Task objective: Please report every line of the listing below that has the word "phenylalanine" in it.

Dataset extract:

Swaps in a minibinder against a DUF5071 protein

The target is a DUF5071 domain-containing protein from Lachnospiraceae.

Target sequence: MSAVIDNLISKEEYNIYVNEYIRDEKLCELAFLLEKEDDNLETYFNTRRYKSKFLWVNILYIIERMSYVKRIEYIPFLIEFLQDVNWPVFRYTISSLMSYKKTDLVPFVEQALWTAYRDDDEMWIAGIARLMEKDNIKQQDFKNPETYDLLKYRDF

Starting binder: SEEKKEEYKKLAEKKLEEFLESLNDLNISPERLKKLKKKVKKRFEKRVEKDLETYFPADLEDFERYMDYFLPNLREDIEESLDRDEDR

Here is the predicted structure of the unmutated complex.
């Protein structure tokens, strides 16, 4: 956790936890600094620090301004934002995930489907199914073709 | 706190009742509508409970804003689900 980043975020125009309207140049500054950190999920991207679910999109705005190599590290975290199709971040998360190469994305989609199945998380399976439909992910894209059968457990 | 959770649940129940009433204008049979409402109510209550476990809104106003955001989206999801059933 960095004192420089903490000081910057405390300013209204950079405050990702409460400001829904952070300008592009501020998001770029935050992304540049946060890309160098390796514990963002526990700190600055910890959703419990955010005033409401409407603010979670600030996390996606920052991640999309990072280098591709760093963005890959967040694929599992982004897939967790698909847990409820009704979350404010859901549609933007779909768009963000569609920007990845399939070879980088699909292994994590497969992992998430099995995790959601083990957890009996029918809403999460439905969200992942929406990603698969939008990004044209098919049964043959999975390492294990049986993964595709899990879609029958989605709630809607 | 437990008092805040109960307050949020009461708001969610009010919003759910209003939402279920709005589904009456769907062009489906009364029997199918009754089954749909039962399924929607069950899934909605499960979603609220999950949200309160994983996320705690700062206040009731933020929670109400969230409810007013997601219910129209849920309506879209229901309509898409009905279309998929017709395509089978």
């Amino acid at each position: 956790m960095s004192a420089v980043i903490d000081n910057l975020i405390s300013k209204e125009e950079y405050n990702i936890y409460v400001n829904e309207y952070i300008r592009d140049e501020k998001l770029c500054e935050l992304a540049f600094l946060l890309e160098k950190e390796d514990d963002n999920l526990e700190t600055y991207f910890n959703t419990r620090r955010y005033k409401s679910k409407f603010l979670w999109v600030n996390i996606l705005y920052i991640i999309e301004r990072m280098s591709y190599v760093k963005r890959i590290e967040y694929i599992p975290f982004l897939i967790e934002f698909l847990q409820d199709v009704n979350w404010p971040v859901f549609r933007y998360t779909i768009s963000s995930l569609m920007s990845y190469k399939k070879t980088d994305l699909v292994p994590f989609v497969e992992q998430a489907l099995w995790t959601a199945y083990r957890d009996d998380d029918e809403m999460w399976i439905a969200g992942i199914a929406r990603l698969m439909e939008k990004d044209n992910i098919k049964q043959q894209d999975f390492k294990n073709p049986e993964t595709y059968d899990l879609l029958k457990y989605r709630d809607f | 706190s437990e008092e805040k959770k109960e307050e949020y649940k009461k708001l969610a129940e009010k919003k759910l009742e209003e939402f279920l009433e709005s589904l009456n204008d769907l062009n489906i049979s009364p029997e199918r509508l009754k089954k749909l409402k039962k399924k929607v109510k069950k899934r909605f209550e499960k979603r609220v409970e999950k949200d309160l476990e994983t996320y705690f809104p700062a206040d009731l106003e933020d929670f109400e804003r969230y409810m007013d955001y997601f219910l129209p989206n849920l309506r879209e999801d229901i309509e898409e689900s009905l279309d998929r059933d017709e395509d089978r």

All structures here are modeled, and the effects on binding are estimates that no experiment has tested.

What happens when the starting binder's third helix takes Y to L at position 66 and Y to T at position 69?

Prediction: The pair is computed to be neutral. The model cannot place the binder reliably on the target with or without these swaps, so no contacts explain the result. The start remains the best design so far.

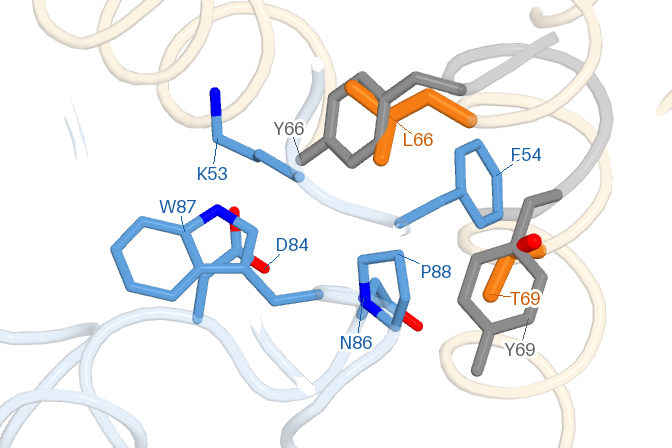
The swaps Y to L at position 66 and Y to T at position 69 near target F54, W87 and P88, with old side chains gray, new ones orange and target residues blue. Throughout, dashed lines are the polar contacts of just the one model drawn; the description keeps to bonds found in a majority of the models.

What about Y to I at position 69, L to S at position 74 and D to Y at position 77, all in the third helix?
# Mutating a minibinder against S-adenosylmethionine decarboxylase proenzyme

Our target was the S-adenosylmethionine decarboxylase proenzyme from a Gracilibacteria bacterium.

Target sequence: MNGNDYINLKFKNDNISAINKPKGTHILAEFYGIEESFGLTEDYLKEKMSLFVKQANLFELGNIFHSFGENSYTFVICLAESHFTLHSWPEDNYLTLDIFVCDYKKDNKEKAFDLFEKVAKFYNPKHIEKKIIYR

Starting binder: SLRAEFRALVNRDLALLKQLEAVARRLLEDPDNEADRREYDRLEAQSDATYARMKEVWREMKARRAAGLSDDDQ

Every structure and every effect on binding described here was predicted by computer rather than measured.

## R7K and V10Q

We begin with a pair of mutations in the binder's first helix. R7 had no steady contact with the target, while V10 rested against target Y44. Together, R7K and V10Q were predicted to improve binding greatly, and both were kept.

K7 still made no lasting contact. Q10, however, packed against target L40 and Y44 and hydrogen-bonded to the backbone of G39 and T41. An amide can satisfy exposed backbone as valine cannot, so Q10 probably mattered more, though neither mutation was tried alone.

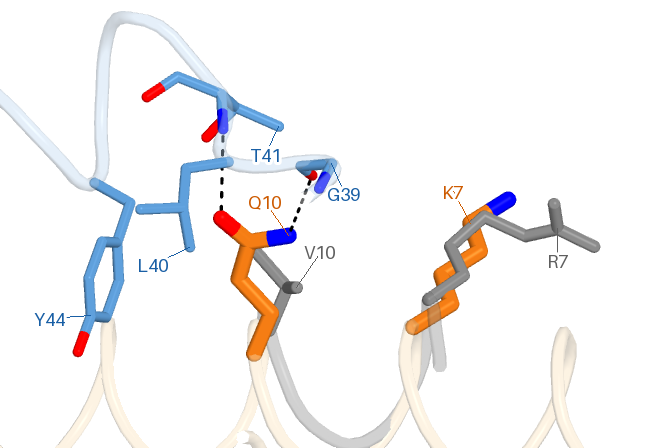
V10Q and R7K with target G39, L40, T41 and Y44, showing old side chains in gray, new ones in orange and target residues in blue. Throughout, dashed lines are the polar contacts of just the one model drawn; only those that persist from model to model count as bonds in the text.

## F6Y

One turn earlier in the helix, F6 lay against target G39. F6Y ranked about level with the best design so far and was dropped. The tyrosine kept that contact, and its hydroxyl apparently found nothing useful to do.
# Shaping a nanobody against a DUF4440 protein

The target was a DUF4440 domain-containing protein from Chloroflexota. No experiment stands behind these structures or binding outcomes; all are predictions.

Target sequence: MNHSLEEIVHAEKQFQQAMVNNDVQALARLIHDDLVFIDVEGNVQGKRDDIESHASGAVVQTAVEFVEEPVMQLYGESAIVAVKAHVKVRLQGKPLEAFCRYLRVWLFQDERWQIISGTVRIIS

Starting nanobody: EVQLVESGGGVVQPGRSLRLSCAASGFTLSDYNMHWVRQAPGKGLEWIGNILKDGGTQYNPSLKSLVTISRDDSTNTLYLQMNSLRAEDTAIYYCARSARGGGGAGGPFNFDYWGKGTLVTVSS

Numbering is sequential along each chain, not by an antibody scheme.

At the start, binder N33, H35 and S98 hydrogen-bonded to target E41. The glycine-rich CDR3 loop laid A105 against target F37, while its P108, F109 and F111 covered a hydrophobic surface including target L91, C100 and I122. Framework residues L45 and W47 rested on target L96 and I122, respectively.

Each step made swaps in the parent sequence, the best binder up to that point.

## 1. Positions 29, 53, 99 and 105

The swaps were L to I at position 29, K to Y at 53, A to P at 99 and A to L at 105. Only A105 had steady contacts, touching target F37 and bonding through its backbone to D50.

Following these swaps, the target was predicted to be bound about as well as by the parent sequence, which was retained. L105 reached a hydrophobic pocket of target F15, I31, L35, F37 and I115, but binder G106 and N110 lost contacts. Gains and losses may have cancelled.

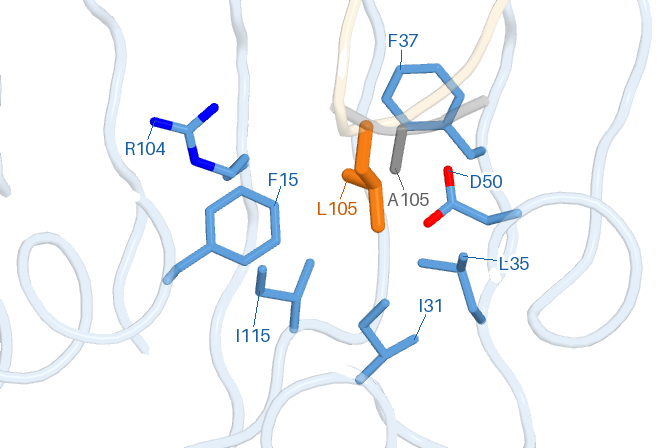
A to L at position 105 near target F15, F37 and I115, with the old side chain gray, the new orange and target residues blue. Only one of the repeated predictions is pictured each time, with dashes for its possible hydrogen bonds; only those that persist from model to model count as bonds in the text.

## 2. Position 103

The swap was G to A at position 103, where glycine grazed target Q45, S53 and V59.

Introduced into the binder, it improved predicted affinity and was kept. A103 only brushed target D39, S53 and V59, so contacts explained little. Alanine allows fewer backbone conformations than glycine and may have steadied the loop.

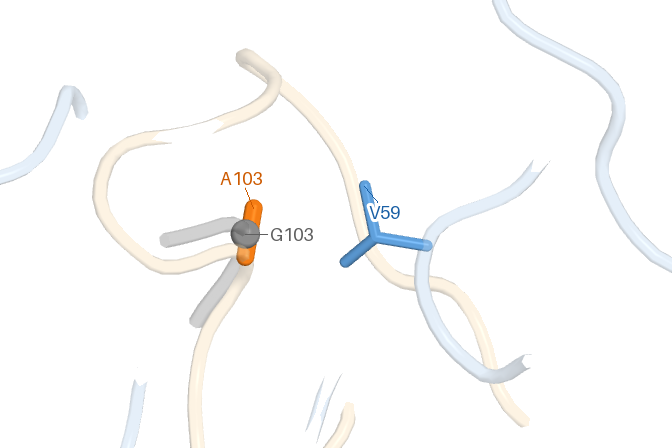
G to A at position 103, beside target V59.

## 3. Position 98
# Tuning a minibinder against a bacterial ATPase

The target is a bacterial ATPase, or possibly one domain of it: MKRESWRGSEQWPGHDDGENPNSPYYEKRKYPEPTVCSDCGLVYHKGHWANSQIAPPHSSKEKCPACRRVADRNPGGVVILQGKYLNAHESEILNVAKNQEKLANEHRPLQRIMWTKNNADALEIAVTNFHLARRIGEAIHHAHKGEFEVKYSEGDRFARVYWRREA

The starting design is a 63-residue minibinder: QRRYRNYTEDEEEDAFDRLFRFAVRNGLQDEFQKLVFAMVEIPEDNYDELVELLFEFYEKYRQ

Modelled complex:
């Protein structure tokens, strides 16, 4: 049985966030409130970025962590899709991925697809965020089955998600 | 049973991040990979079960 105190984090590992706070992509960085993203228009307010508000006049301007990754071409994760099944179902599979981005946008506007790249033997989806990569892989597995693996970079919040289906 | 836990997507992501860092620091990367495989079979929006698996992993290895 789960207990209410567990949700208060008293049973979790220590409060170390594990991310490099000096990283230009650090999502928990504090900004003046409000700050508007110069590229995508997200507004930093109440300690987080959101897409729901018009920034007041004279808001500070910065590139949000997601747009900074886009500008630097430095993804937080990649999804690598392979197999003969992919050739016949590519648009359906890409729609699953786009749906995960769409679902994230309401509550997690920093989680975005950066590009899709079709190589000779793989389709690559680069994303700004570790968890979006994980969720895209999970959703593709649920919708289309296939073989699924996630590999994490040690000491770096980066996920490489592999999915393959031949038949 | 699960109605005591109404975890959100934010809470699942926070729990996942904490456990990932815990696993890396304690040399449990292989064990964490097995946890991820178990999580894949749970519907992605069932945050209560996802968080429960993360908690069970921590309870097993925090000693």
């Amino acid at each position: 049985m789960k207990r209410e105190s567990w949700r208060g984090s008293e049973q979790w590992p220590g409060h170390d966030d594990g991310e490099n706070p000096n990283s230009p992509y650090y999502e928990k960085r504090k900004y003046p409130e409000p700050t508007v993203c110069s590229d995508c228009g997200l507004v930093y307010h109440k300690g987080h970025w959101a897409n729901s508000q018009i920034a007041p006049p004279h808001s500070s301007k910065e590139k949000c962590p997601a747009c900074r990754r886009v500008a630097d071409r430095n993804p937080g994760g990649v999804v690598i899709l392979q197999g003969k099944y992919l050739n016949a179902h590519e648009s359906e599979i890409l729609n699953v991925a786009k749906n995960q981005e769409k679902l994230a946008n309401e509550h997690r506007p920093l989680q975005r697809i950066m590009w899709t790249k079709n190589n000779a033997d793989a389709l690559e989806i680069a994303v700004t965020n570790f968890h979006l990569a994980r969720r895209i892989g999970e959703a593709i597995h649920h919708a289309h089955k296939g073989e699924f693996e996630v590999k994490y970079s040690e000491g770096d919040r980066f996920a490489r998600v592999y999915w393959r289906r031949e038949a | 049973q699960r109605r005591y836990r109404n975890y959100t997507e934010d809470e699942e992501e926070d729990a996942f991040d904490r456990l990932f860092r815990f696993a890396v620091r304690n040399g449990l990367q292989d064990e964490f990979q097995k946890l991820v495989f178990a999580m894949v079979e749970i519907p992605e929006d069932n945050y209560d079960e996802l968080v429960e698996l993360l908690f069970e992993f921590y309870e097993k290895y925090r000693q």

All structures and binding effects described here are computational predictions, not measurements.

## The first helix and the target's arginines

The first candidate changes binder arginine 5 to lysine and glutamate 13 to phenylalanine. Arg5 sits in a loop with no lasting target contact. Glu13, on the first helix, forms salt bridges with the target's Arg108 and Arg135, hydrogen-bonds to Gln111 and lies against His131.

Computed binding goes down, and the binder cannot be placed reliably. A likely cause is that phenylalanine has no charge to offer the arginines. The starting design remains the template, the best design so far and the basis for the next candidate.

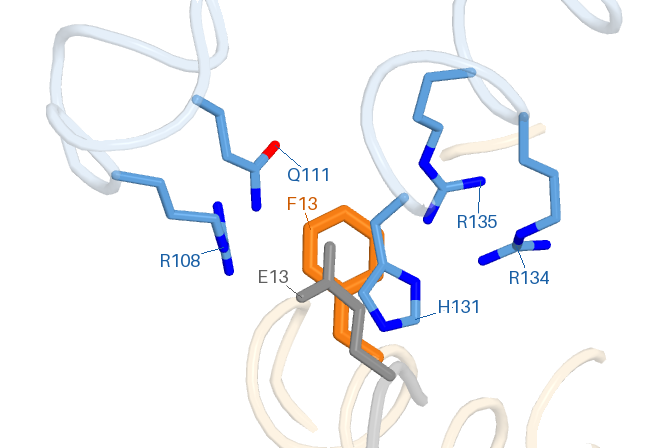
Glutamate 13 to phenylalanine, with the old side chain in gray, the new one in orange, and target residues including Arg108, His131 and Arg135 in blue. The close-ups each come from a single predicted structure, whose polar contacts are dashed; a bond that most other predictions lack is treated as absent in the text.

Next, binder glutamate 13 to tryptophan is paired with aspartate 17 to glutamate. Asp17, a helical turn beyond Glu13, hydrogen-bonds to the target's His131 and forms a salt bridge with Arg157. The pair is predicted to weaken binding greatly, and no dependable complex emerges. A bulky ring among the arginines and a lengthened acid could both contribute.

Problem solution:
The first candidate changes binder arginine 5 to lysine and glutamate 13 to phenylalanine. Arg5 sits in a loop with no lasting target contact. Glu13, on the first helix, forms salt bridges with the target's Arg108 and Arg135, hydrogen-bonds to Gln111 and lies against His131.
Computed binding goes down, and the binder cannot be placed reliably. A likely cause is that phenylalanine has no charge to offer the arginines. The starting design remains the template, the best design so far and the basis for the next candidate.
Glutamate 13 to phenylalanine, with the old side chain in gray, the new one in orange, and target residues including Arg108, His131 and Arg135 in blue. The close-ups each come from a single predicted structure, whose polar contacts are dashed; a bond that most other predictions lack is treated as absent in the text.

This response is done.